Work order
Leaving out all images, return the entries below exactly.

Raw data
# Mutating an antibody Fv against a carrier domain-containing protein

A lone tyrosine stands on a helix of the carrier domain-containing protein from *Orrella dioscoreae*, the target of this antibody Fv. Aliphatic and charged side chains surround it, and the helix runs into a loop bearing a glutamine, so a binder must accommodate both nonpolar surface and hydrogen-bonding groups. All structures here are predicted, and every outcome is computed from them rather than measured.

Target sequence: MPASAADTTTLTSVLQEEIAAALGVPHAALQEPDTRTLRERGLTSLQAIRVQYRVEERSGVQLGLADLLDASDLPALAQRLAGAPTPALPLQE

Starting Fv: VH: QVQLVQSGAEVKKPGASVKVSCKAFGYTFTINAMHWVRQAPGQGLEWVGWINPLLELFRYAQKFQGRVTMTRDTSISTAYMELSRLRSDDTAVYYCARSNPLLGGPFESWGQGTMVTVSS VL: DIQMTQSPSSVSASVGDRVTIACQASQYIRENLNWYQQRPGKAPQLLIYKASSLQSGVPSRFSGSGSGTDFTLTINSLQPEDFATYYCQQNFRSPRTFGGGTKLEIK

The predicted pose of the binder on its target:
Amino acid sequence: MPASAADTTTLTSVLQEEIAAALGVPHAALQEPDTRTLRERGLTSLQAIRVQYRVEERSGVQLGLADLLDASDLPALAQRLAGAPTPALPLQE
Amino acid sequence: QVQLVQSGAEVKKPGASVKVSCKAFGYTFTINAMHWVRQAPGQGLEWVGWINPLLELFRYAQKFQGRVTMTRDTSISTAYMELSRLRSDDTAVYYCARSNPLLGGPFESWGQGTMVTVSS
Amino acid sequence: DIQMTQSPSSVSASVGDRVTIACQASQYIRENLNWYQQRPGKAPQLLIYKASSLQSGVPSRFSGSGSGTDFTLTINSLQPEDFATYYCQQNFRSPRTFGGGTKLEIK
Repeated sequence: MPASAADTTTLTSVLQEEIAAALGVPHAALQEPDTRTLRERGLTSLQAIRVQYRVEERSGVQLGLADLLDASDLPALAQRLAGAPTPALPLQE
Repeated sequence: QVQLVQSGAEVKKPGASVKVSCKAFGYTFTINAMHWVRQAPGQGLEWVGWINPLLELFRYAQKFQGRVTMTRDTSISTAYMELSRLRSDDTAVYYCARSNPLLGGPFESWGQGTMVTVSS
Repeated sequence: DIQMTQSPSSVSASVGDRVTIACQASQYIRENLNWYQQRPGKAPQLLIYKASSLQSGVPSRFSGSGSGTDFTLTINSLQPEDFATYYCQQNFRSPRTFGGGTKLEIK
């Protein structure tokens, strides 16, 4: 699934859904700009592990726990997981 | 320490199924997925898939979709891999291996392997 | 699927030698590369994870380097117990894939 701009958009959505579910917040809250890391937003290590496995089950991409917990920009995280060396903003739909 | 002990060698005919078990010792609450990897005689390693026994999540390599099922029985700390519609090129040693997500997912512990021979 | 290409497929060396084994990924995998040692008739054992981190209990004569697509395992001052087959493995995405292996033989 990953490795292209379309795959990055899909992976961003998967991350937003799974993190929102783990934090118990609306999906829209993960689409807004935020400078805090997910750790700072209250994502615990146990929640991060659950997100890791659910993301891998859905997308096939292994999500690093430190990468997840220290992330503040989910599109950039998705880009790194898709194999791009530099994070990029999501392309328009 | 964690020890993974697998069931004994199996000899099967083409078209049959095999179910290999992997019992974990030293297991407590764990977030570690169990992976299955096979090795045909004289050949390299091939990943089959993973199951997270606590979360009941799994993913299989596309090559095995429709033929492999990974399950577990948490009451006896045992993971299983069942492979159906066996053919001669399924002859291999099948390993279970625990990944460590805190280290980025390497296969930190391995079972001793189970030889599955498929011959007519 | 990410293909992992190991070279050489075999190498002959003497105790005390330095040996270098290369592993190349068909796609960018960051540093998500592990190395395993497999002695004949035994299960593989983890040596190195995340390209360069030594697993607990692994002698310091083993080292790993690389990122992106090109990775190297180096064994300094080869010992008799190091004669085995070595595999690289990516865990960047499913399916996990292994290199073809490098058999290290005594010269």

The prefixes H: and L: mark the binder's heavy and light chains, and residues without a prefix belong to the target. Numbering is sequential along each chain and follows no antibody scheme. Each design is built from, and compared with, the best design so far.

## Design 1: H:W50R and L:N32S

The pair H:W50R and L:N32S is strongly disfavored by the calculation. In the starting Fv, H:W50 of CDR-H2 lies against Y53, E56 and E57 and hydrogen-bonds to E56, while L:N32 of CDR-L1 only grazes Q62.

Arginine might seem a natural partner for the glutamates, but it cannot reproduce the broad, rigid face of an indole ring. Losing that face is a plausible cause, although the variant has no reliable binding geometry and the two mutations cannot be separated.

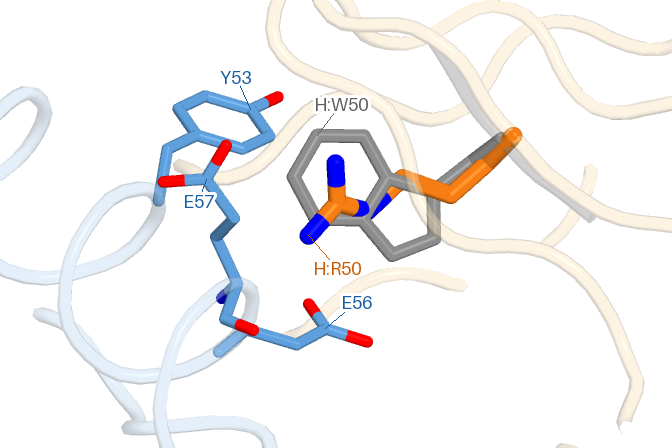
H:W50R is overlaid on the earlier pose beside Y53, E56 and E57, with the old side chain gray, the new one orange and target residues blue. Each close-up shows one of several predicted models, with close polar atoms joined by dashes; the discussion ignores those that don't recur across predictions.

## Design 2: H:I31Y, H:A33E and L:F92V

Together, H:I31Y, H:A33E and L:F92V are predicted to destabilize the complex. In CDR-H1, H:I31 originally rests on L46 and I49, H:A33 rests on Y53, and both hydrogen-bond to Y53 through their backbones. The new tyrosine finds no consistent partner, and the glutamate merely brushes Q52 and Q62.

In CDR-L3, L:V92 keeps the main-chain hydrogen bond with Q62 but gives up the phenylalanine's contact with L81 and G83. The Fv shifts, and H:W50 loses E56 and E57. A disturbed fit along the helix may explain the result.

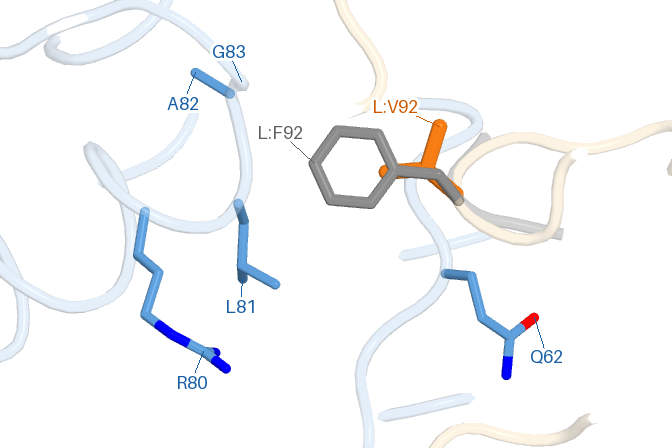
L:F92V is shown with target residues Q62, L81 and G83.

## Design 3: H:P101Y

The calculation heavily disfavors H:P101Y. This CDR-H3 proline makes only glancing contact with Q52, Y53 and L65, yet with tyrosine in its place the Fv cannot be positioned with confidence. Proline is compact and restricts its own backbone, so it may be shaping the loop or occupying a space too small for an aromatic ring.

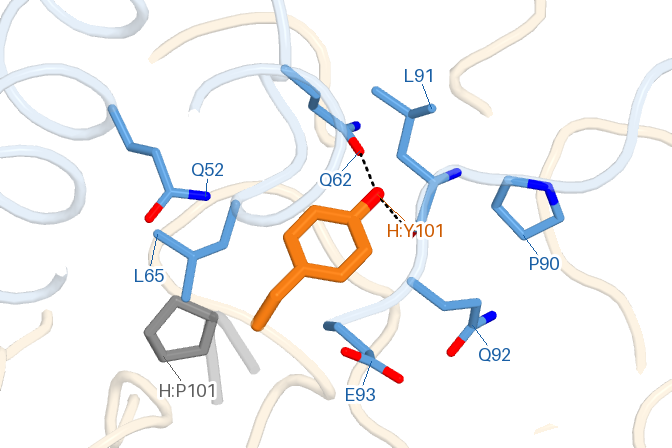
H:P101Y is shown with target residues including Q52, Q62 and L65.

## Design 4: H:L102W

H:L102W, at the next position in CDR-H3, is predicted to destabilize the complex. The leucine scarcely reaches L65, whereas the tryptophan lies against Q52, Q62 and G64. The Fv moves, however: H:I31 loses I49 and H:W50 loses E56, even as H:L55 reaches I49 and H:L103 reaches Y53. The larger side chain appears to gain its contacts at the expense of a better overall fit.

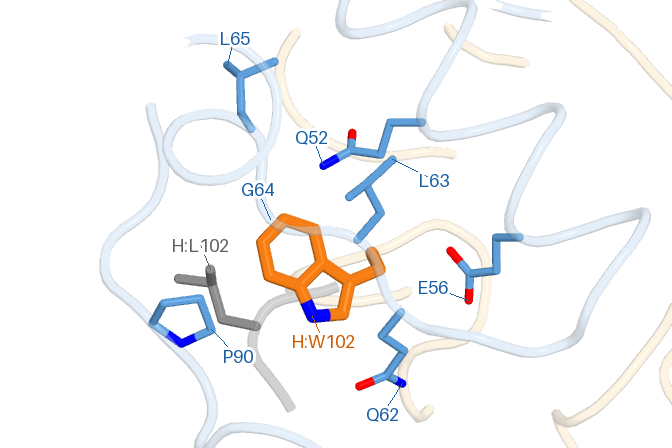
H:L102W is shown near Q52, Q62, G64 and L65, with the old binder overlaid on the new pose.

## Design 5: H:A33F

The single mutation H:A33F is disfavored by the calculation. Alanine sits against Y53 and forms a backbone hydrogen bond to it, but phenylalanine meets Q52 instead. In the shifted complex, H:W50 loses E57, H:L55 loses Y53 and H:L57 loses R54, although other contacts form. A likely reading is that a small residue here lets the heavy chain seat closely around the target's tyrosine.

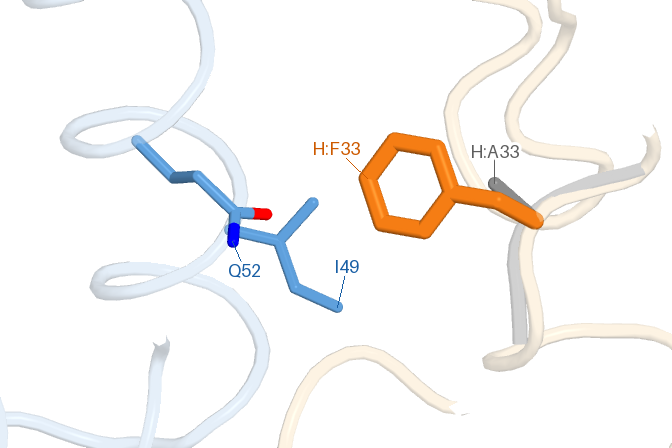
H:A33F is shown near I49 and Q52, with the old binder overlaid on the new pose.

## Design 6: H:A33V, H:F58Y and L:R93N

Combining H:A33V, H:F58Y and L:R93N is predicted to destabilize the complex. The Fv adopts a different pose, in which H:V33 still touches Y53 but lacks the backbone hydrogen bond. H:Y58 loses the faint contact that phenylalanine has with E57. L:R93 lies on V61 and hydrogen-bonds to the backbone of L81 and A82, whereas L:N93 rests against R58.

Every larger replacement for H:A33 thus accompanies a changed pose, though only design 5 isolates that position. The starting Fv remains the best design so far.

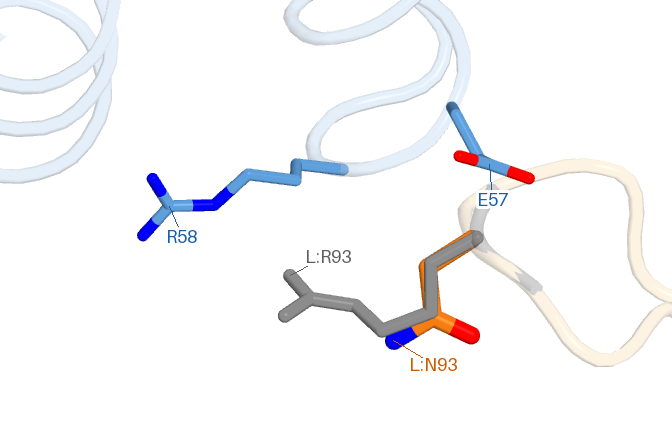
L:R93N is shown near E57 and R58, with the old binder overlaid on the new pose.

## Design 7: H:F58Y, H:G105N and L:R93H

Answer to the exercise
# Mutating an antibody Fv against a carrier domain-containing protein

A lone tyrosine stands on a helix of the carrier domain-containing protein from *Orrella dioscoreae*, the target of this antibody Fv. Aliphatic and charged side chains surround it, and the helix runs into a loop bearing a glutamine, so a binder must accommodate both nonpolar surface and hydrogen-bonding groups. All structures here are predicted, and every outcome is computed from them rather than measured.

Target sequence: MPASAADTTTLTSVLQEEIAAALGVPHAALQEPDTRTLRERGLTSLQAIRVQYRVEERSGVQLGLADLLDASDLPALAQRLAGAPTPALPLQE

Starting Fv: VH: QVQLVQSGAEVKKPGASVKVSCKAFGYTFTINAMHWVRQAPGQGLEWVGWINPLLELFRYAQKFQGRVTMTRDTSISTAYMELSRLRSDDTAVYYCARSNPLLGGPFESWGQGTMVTVSS VL: DIQMTQSPSSVSASVGDRVTIACQASQYIRENLNWYQQRPGKAPQLLIYKASSLQSGVPSRFSGSGSGTDFTLTINSLQPEDFATYYCQQNFRSPRTFGGGTKLEIK

The predicted pose of the binder on its target:
Amino acid sequence: MPASAADTTTLTSVLQEEIAAALGVPHAALQEPDTRTLRERGLTSLQAIRVQYRVEERSGVQLGLADLLDASDLPALAQRLAGAPTPALPLQE
Amino acid sequence: QVQLVQSGAEVKKPGASVKVSCKAFGYTFTINAMHWVRQAPGQGLEWVGWINPLLELFRYAQKFQGRVTMTRDTSISTAYMELSRLRSDDTAVYYCARSNPLLGGPFESWGQGTMVTVSS
Amino acid sequence: DIQMTQSPSSVSASVGDRVTIACQASQYIRENLNWYQQRPGKAPQLLIYKASSLQSGVPSRFSGSGSGTDFTLTINSLQPEDFATYYCQQNFRSPRTFGGGTKLEIK
Repeated sequence: MPASAADTTTLTSVLQEEIAAALGVPHAALQEPDTRTLRERGLTSLQAIRVQYRVEERSGVQLGLADLLDASDLPALAQRLAGAPTPALPLQE
Repeated sequence: QVQLVQSGAEVKKPGASVKVSCKAFGYTFTINAMHWVRQAPGQGLEWVGWINPLLELFRYAQKFQGRVTMTRDTSISTAYMELSRLRSDDTAVYYCARSNPLLGGPFESWGQGTMVTVSS
Repeated sequence: DIQMTQSPSSVSASVGDRVTIACQASQYIRENLNWYQQRPGKAPQLLIYKASSLQSGVPSRFSGSGSGTDFTLTINSLQPEDFATYYCQQNFRSPRTFGGGTKLEIK
């Protein structure tokens, strides 16, 4: 699934859904700009592990726990997981 | 320490199924997925898939979709891999291996392997 | 699927030698590369994870380097117990894939 701009958009959505579910917040809250890391937003290590496995089950991409917990920009995280060396903003739909 | 002990060698005919078990010792609450990897005689390693026994999540390599099922029985700390519609090129040693997500997912512990021979 | 290409497929060396084994990924995998040692008739054992981190209990004569697509395992001052087959493995995405292996033989 990953490795292209379309795959990055899909992976961003998967991350937003799974993190929102783990934090118990609306999906829209993960689409807004935020400078805090997910750790700072209250994502615990146990929640991060659950997100890791659910993301891998859905997308096939292994999500690093430190990468997840220290992330503040989910599109950039998705880009790194898709194999791009530099994070990029999501392309328009 | 964690020890993974697998069931004994199996000899099967083409078209049959095999179910290999992997019992974990030293297991407590764990977030570690169990992976299955096979090795045909004289050949390299091939990943089959993973199951997270606590979360009941799994993913299989596309090559095995429709033929492999990974399950577990948490009451006896045992993971299983069942492979159906066996053919001669399924002859291999099948390993279970625990990944460590805190280290980025390497296969930190391995079972001793189970030889599955498929011959007519 | 990410293909992992190991070279050489075999190498002959003497105790005390330095040996270098290369592993190349068909796609960018960051540093998500592990190395395993497999002695004949035994299960593989983890040596190195995340390209360069030594697993607990692994002698310091083993080292790993690389990122992106090109990775190297180096064994300094080869010992008799190091004669085995070595595999690289990516865990960047499913399916996990292994290199073809490098058999290290005594010269």

The prefixes H: and L: mark the binder's heavy and light chains, and residues without a prefix belong to the target. Numbering is sequential along each chain and follows no antibody scheme. Each design is built from, and compared with, the best design so far.

## Design 1: H:W50R and L:N32S

The pair H:W50R and L:N32S is strongly disfavored by the calculation. In the starting Fv, H:W50 of CDR-H2 lies against Y53, E56 and E57 and hydrogen-bonds to E56, while L:N32 of CDR-L1 only grazes Q62.

Arginine might seem a natural partner for the glutamates, but it cannot reproduce the broad, rigid face of an indole ring. Losing that face is a plausible cause, although the variant has no reliable binding geometry and the two mutations cannot be separated.

H:W50R is overlaid on the earlier pose beside Y53, E56 and E57, with the old side chain gray, the new one orange and target residues blue. Each close-up shows one of several predicted models, with close polar atoms joined by dashes; the discussion ignores those that don't recur across predictions.

## Design 2: H:I31Y, H:A33E and L:F92V

Together, H:I31Y, H:A33E and L:F92V are predicted to destabilize the complex. In CDR-H1, H:I31 originally rests on L46 and I49, H:A33 rests on Y53, and both hydrogen-bond to Y53 through their backbones. The new tyrosine finds no consistent partner, and the glutamate merely brushes Q52 and Q62.

In CDR-L3, L:V92 keeps the main-chain hydrogen bond with Q62 but gives up the phenylalanine's contact with L81 and G83. The Fv shifts, and H:W50 loses E56 and E57. A disturbed fit along the helix may explain the result.

L:F92V is shown with target residues Q62, L81 and G83.

## Design 3: H:P101Y

The calculation heavily disfavors H:P101Y. This CDR-H3 proline makes only glancing contact with Q52, Y53 and L65, yet with tyrosine in its place the Fv cannot be positioned with confidence. Proline is compact and restricts its own backbone, so it may be shaping the loop or occupying a space too small for an aromatic ring.

H:P101Y is shown with target residues including Q52, Q62 and L65.

## Design 4: H:L102W

H:L102W, at the next position in CDR-H3, is predicted to destabilize the complex. The leucine scarcely reaches L65, whereas the tryptophan lies against Q52, Q62 and G64. The Fv moves, however: H:I31 loses I49 and H:W50 loses E56, even as H:L55 reaches I49 and H:L103 reaches Y53. The larger side chain appears to gain its contacts at the expense of a better overall fit.

H:L102W is shown near Q52, Q62, G64 and L65, with the old binder overlaid on the new pose.

## Design 5: H:A33F

The single mutation H:A33F is disfavored by the calculation. Alanine sits against Y53 and forms a backbone hydrogen bond to it, but phenylalanine meets Q52 instead. In the shifted complex, H:W50 loses E57, H:L55 loses Y53 and H:L57 loses R54, although other contacts form. A likely reading is that a small residue here lets the heavy chain seat closely around the target's tyrosine.

H:A33F is shown near I49 and Q52, with the old binder overlaid on the new pose.

## Design 6: H:A33V, H:F58Y and L:R93N

Combining H:A33V, H:F58Y and L:R93N is predicted to destabilize the complex. The Fv adopts a different pose, in which H:V33 still touches Y53 but lacks the backbone hydrogen bond. H:Y58 loses the faint contact that phenylalanine has with E57. L:R93 lies on V61 and hydrogen-bonds to the backbone of L81 and A82, whereas L:N93 rests against R58.

Every larger replacement for H:A33 thus accompanies a changed pose, though only design 5 isolates that position. The starting Fv remains the best design so far.

L:R93N is shown near E57 and R58, with the old binder overlaid on the new pose.

## Design 7: H:F58Y, H:G105N and L:R93H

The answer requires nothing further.